April is a prominent member of the Lavineas fandom. And so, secretly, is Marcus! He's her long-term fandom friend and beta! And he writes his own fan fiction! About his co-stars (though of course not the explicit kind, that would be crossing a line)! The rest of the set-up you can glean from the official book summary, but I will also add that on their first date, April mentions to Marcus—at this point she knows him only as an actor, not her fandom friend—that she writes explicit fan fic about his character (including a prostitute/client modern AU).
If none of the preceding paragraphs bother you, then bless you my friend. Go with God, or the spiritual being of your choice, and enjoy! No judgement (I mean that sincerely).

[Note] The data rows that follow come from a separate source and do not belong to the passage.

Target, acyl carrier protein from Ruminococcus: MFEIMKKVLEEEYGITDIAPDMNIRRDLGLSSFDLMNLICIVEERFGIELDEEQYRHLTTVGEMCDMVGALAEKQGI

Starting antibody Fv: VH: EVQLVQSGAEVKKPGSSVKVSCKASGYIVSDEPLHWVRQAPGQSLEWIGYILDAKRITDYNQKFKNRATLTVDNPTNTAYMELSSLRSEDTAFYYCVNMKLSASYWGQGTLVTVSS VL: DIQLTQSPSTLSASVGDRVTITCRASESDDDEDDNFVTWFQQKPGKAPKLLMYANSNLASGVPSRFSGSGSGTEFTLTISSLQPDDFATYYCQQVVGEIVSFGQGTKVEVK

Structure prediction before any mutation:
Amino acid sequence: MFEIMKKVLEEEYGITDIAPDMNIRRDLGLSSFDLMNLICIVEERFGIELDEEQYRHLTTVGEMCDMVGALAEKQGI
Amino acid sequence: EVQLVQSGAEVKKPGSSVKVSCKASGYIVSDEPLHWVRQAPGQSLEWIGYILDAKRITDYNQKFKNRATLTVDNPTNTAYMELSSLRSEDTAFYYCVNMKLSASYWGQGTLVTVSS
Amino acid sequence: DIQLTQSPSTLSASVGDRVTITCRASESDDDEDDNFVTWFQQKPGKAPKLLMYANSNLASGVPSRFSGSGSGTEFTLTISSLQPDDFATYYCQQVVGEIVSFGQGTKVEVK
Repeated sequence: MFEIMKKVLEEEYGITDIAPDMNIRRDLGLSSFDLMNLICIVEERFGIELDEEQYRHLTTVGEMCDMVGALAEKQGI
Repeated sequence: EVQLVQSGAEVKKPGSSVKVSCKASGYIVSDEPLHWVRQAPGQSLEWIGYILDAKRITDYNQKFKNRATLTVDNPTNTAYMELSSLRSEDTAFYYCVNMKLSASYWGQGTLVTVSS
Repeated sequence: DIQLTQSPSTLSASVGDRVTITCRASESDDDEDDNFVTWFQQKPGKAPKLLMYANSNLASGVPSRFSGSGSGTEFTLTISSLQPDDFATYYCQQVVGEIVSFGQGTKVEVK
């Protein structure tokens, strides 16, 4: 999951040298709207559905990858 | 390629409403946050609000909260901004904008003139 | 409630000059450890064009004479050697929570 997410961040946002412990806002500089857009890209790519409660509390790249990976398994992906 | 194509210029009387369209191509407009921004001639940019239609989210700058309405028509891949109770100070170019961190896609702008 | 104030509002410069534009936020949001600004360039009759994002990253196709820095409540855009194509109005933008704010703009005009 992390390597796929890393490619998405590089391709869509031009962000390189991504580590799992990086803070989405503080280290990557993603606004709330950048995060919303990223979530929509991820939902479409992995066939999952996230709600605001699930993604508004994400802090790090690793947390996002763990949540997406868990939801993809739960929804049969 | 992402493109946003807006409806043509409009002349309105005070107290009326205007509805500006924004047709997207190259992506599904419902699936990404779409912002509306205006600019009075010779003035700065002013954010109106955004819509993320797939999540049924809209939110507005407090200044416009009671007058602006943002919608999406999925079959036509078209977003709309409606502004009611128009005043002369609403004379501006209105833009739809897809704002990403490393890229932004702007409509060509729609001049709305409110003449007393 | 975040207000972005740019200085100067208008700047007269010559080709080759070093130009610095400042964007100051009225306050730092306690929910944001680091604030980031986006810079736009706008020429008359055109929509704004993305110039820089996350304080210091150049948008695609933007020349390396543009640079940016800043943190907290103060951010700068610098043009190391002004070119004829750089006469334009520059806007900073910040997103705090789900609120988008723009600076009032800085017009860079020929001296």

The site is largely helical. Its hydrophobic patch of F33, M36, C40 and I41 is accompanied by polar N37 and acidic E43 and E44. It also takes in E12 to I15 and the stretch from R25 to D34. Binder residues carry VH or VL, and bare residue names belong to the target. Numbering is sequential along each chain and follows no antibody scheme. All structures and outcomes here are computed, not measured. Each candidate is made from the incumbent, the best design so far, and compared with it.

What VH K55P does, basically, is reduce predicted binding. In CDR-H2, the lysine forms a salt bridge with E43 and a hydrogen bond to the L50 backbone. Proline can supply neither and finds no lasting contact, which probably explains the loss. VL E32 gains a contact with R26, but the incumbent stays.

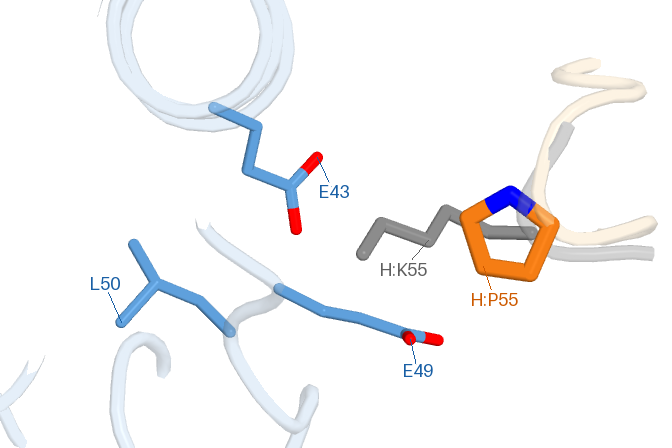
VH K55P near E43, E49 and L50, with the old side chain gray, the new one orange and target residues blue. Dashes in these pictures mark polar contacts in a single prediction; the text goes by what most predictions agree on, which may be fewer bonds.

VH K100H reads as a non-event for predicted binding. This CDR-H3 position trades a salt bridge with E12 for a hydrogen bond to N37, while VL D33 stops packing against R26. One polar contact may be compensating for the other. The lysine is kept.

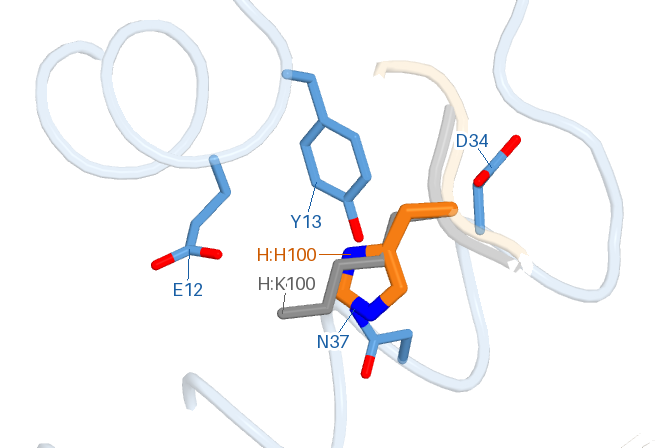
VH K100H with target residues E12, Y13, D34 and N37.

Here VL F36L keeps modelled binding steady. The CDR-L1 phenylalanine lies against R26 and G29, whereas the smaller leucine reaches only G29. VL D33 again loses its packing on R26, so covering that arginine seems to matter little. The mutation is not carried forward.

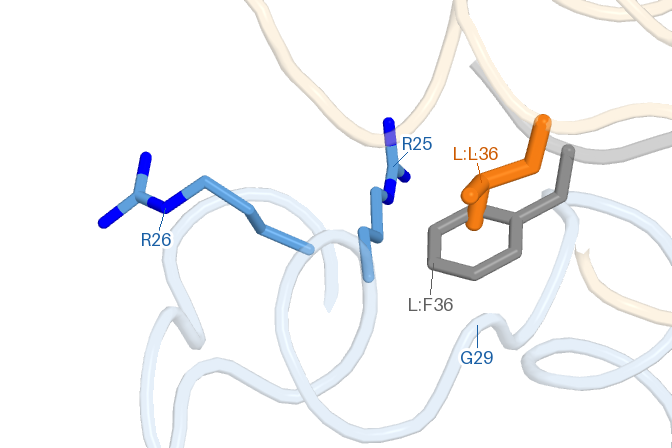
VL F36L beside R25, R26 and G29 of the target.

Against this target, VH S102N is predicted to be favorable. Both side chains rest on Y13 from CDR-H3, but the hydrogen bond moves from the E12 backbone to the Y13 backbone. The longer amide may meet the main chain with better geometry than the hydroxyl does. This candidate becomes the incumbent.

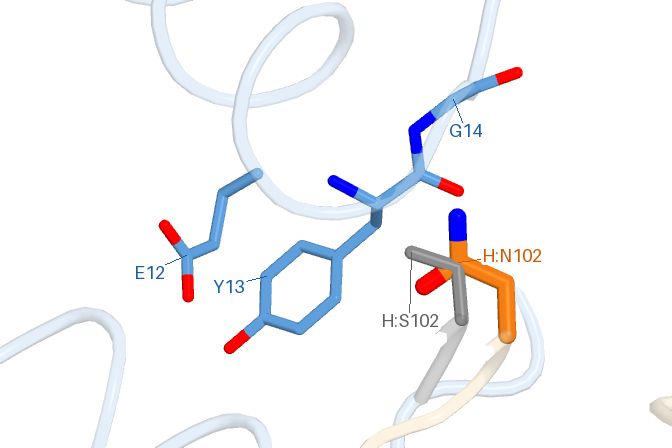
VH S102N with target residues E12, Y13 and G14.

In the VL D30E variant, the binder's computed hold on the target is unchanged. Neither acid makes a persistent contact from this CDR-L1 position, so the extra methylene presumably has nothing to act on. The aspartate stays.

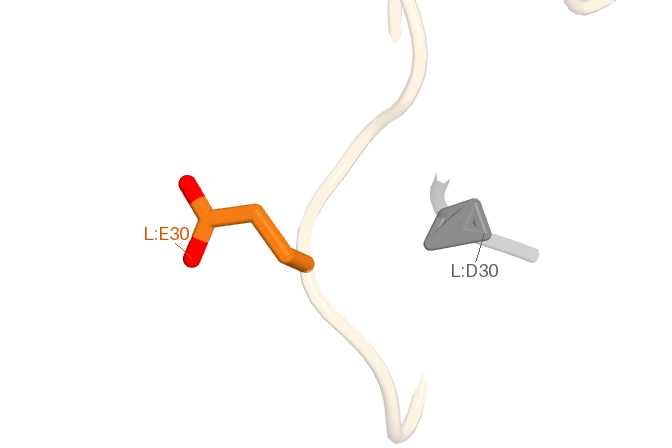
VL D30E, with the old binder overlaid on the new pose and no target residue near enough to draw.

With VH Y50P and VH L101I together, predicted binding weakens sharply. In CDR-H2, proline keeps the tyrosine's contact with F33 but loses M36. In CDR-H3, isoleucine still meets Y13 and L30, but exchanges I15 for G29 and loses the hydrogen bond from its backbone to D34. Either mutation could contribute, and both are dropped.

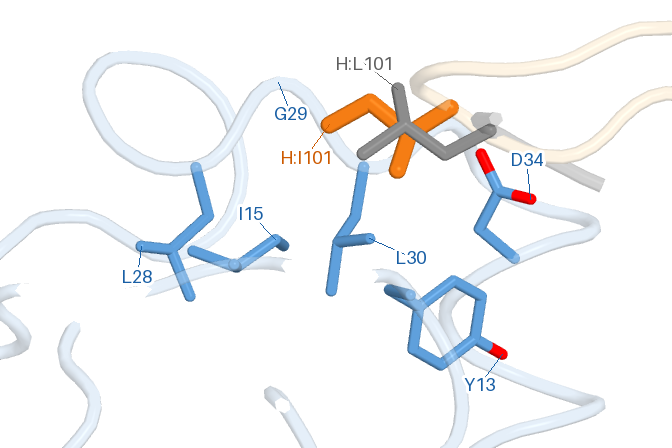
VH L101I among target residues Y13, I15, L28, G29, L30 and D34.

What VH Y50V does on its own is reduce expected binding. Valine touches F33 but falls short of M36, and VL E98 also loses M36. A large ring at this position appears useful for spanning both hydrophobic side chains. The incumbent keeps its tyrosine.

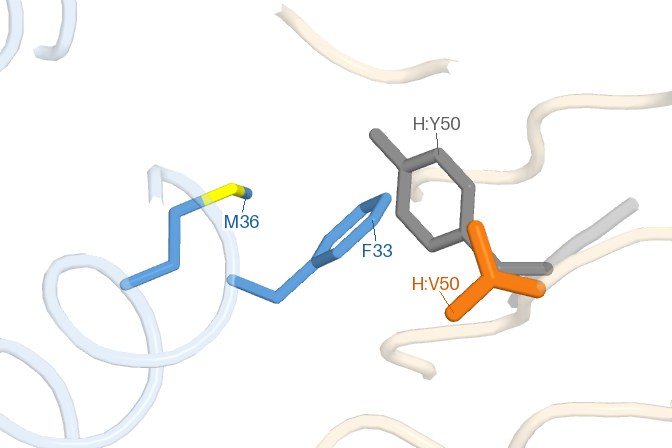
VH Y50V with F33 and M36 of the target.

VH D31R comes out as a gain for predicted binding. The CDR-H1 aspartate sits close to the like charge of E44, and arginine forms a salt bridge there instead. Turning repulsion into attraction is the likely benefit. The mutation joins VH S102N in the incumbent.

If, however, some of what I’ve described here makes your skeleton want to exit your body and flee down the street, come sit by me.

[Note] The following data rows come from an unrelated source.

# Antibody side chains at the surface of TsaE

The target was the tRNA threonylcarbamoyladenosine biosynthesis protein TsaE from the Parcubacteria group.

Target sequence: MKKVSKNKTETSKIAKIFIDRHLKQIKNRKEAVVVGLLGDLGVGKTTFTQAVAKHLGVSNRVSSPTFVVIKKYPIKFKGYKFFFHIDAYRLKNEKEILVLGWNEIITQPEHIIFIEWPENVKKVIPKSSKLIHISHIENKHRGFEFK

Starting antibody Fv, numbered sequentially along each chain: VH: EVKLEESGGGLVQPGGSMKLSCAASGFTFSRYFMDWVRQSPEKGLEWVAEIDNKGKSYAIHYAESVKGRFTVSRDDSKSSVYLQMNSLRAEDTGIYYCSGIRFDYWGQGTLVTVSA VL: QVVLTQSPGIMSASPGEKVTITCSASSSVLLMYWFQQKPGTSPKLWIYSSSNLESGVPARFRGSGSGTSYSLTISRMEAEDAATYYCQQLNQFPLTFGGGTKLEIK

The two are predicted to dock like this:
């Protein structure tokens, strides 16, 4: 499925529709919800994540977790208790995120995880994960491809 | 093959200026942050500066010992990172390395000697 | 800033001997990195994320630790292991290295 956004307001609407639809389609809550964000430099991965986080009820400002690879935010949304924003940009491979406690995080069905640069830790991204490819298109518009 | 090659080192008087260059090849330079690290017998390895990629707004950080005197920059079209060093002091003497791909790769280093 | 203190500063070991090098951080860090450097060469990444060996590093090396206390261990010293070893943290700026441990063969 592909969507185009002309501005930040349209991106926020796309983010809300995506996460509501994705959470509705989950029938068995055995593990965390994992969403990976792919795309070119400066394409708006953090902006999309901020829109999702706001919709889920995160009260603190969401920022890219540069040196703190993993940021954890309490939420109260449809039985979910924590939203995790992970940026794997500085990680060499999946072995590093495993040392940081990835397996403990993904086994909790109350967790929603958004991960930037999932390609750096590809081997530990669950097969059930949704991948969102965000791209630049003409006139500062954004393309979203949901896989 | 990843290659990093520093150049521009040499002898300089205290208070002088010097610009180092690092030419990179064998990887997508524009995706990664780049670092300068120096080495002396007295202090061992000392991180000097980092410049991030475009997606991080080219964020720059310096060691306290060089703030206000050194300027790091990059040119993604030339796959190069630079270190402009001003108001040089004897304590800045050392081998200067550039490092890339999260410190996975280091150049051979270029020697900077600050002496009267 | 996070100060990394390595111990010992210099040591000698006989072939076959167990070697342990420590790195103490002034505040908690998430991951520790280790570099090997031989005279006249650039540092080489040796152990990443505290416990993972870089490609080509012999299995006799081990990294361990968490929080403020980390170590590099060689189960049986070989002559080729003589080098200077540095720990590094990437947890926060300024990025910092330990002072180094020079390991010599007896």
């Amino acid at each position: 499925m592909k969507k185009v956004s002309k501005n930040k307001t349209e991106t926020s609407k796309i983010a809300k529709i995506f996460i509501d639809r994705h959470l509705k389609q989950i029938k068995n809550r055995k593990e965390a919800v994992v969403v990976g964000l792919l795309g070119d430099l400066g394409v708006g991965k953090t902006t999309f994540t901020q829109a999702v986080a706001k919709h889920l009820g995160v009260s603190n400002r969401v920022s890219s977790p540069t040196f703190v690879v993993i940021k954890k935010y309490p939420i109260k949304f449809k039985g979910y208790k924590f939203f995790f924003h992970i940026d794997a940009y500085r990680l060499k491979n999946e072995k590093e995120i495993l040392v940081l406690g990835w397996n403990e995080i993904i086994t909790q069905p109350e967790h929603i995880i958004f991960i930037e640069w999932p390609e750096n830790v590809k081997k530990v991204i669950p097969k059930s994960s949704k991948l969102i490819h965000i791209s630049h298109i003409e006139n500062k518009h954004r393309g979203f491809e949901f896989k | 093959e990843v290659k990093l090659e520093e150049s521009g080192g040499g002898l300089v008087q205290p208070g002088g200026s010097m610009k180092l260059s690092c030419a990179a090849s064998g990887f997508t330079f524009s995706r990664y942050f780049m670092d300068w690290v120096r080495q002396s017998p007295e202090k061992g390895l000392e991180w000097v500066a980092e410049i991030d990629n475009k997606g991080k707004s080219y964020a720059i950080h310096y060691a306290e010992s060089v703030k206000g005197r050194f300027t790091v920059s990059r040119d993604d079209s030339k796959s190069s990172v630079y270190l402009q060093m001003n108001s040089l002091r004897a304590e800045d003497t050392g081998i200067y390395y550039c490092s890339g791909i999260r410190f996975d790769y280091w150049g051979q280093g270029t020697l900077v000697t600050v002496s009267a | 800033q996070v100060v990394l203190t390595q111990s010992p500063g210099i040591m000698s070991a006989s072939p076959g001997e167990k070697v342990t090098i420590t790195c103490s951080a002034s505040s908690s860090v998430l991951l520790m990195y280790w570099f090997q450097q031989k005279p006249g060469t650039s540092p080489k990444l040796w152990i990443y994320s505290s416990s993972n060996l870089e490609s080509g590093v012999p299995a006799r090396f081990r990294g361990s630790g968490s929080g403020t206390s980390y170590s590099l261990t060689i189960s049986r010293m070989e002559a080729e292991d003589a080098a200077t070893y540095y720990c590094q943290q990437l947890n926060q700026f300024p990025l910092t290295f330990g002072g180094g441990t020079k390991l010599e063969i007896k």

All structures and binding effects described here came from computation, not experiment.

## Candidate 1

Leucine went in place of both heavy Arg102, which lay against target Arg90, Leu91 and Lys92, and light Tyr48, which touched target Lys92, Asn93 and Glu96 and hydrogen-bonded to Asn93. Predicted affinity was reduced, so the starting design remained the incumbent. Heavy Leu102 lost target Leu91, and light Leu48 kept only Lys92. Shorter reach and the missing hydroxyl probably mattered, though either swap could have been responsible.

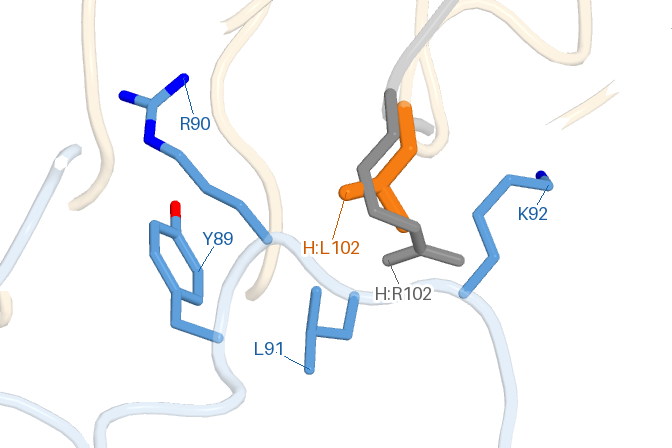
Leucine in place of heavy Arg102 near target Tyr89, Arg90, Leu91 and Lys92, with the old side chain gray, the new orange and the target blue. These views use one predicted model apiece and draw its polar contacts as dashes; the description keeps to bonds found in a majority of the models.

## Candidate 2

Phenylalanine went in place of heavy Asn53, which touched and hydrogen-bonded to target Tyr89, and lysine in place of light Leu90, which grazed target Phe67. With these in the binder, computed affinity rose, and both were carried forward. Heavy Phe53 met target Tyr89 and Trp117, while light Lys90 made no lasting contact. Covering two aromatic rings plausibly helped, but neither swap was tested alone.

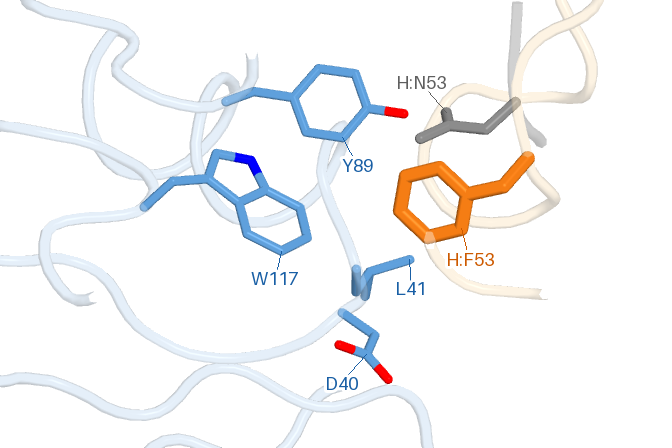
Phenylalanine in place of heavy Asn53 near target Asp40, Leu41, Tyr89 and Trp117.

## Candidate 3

I spent 15+ years in fandom, from Geocities websites and Yahoo message boards to Livejournal and Tumblr, from FF.net to AO3. And let me tell you, the idea of an actor or creator secretly participating in fandom, including reading and writing fic, gives me a visceral, primal reaction. Like humankind's evolutionary fear of spiders and heights. THE FOURTH WALL IS SACRED. But I was morbidly curious, and I thought I’d give the book a try despite my reservations.
This book would have been exponentially more palatable if:
a) It had been about a fan/fan relationship, instead of actor/fan. Like Shop Around the Corner slash You’ve Got Mail-style.
b) If it was going to be actor/fan, at least make it a made-up fandom, instead of a thinly-veiled analog (not even thinly-veiled; Dade thanks the “Braime fandom” in her acknowledgements). The reason I gave so much extra detail earlier on, is because (for me at least), this being basically Game of Thrones actor RPF makes it so much more cringe than just the basic plot summary indicated. And even if you don’t find it cringe, it’s… lazy? This book is about the fandom experience, and you just hit find and replace on an existing fandom. ‘Kay. I guess it’s supposed to be clever and wink-wink, but… nah.
Even beyond the concept, the miscommunications in this were a bug (note: there is a difference between “miscommunication because you are slow-burn dummies” and “miscommunication because you are keeping secrets and/or jumping to conclusions and punishing your love interest for your assumptions”). These people are pushing forty and they do not act like it. TALK. TO. EACH. OTHER. Also, maybe don’t take cues from GRRM when it comes to describing vaginas (Earthy??? See it's appropriate. Because April's a geologist).
On a positive note, this book includes people getting horny in a museum.